Review: The Hunters (18) / Directed by: Chris Briant / Screenplay by: Michael Lehmann / Starring: Steven Waddington, Chris Briant, Tony Becker, Diana Agron, Terence Knox, Jay Brown / Release date: Out Now
The Hunters makes great play of the facts that it “stars” Diana Agron (from TV’s Glee, apparently) and that it features music by Mark (X Files) Snow. But hold on there, put away your credit card…even Agron’s most fevered fans will be disappointed by what’s little more than a couple of blink-and-there-she-was-appearances by their musical heroine and let’s remember that Snow’s finest hour was the haunting theme to The X Files and that he spent the next nine years punctuating Mulder, Scully and co’s adventures with random irritating bits of tinkly piano background stuff. You might then, chose to take a chance on The Hunters because of its promise of a taut tale of tearaway teens being stalked around a forest by a terrifying predator – because that’s what the film’s publicity occasionally cheekily suggests is in store. Wrong again. What you get for your money is a dry, dreary and rather long-winded story about a group of disenfranchised middle aged men who trap and torture young people in an abandoned fortress in a forest in Luxemburg. And it’s not as much fun as it sounds.
The Hunters is entirely forgettable and for its first forty minutes or so it looks as if the plot has gone completely missing, replaced by a string of poorly-defined, desperately-uninteresting characters with little in the way of personality but a lot of traumatic psychological baggage which the sluggish script seems to think is enough to get by. Troubled Iraq War vet-turned-detective Le Saint (Briant) is concerned by the reports of a spate of disappearances and, despite the orders of his punchable shouty boss, carries out his own investigations which lead him to Fort Goben, a dilapidated old wartime fortress turned into a human game preserve by a bunch of disillusioned, downtrodden dead-enders.
Before Le Saint stumbles upon the secret of Fort Goben he bumps into the lovely Alice (Agron) and there are the first flickers of a romance. Unfortunately Alice scarcely appears in the film again and when she does there’s precious little connection between her and Le Saint. For reasons which strain credibility and coincidence to breaking point Alice and her pompous boyfriend end up at Fort Goben and become unwitting prey for the hunters. Fortunately Le Saint is already on the scene and has had a peculiar confrontation with one of the hunters but, with the others on the scene and determined to keep their secret lives undiscovered, Le Saint find himself trapped and hunted and fighting for his life.
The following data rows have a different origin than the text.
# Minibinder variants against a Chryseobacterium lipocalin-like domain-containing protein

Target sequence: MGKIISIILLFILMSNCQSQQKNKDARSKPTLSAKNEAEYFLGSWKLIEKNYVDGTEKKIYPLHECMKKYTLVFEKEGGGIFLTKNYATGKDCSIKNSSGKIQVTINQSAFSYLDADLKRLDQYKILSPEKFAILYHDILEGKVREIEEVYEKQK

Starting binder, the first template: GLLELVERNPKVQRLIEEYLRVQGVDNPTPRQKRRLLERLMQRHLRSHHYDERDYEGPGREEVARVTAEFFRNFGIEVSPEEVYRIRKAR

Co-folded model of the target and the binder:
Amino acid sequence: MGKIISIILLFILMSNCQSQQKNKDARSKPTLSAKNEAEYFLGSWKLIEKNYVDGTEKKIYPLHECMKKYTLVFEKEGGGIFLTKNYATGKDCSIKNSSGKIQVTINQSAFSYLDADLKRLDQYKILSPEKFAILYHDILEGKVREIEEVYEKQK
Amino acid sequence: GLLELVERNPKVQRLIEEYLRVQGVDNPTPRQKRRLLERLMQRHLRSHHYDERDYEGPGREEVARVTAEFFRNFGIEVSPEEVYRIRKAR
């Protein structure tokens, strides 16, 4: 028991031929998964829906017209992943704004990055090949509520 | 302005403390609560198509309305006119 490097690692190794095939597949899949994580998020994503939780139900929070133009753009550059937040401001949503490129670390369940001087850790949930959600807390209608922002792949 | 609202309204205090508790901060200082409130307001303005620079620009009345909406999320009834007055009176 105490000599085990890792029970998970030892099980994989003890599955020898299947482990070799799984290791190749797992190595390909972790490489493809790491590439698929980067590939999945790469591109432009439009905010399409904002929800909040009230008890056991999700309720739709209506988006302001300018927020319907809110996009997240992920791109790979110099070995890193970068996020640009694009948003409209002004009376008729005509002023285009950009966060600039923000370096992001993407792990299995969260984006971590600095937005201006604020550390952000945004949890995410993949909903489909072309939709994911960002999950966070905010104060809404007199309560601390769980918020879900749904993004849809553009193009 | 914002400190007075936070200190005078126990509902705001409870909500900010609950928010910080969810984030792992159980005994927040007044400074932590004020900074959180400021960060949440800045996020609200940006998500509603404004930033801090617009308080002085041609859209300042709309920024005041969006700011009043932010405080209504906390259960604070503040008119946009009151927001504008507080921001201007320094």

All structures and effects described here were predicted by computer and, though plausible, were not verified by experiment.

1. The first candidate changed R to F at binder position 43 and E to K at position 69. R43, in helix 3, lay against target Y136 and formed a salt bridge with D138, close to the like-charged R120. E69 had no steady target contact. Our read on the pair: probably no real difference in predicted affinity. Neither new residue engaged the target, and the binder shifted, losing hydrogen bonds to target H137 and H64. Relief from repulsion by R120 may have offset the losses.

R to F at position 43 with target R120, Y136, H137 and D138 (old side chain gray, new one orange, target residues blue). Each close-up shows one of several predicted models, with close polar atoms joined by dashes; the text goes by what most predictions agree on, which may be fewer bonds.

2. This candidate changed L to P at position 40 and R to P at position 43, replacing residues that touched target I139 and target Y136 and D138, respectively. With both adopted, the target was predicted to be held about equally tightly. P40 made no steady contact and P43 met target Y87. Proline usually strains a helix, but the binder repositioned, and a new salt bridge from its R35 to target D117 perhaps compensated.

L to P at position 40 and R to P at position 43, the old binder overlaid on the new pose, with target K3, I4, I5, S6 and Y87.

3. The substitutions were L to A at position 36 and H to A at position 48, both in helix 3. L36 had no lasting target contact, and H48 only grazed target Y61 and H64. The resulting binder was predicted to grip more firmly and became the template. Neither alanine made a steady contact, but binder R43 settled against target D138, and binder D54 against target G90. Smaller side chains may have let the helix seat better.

If The Hunters is worth watching at all – and I’m not saying it is – then it’s for the last half an hour when something finally happens after forty-odd minutes of talking and walking about. The Fort Goben location is dripping with eerie atmosphere and serves as a wonderfully-effective stamping ground for the hunters and their prey but the film’s clumsy direction doesn’t manage to build on any of its potential for creating tension, the action scenes are poorly-handled and, with none of the characters having been depicted as particularly sympathetic, it’s really hard to care who lives or who dies or why the hunters have chosen such uncharacteristic and brutal behaviour just because they’re having a mid-life crisis.
Even by straight-to-DVD standards The Hunters, whilst it has decent production values and some acceptable performances, is just a waste of time as it takes far too long to get going and by the time it does your patience will have long since run out.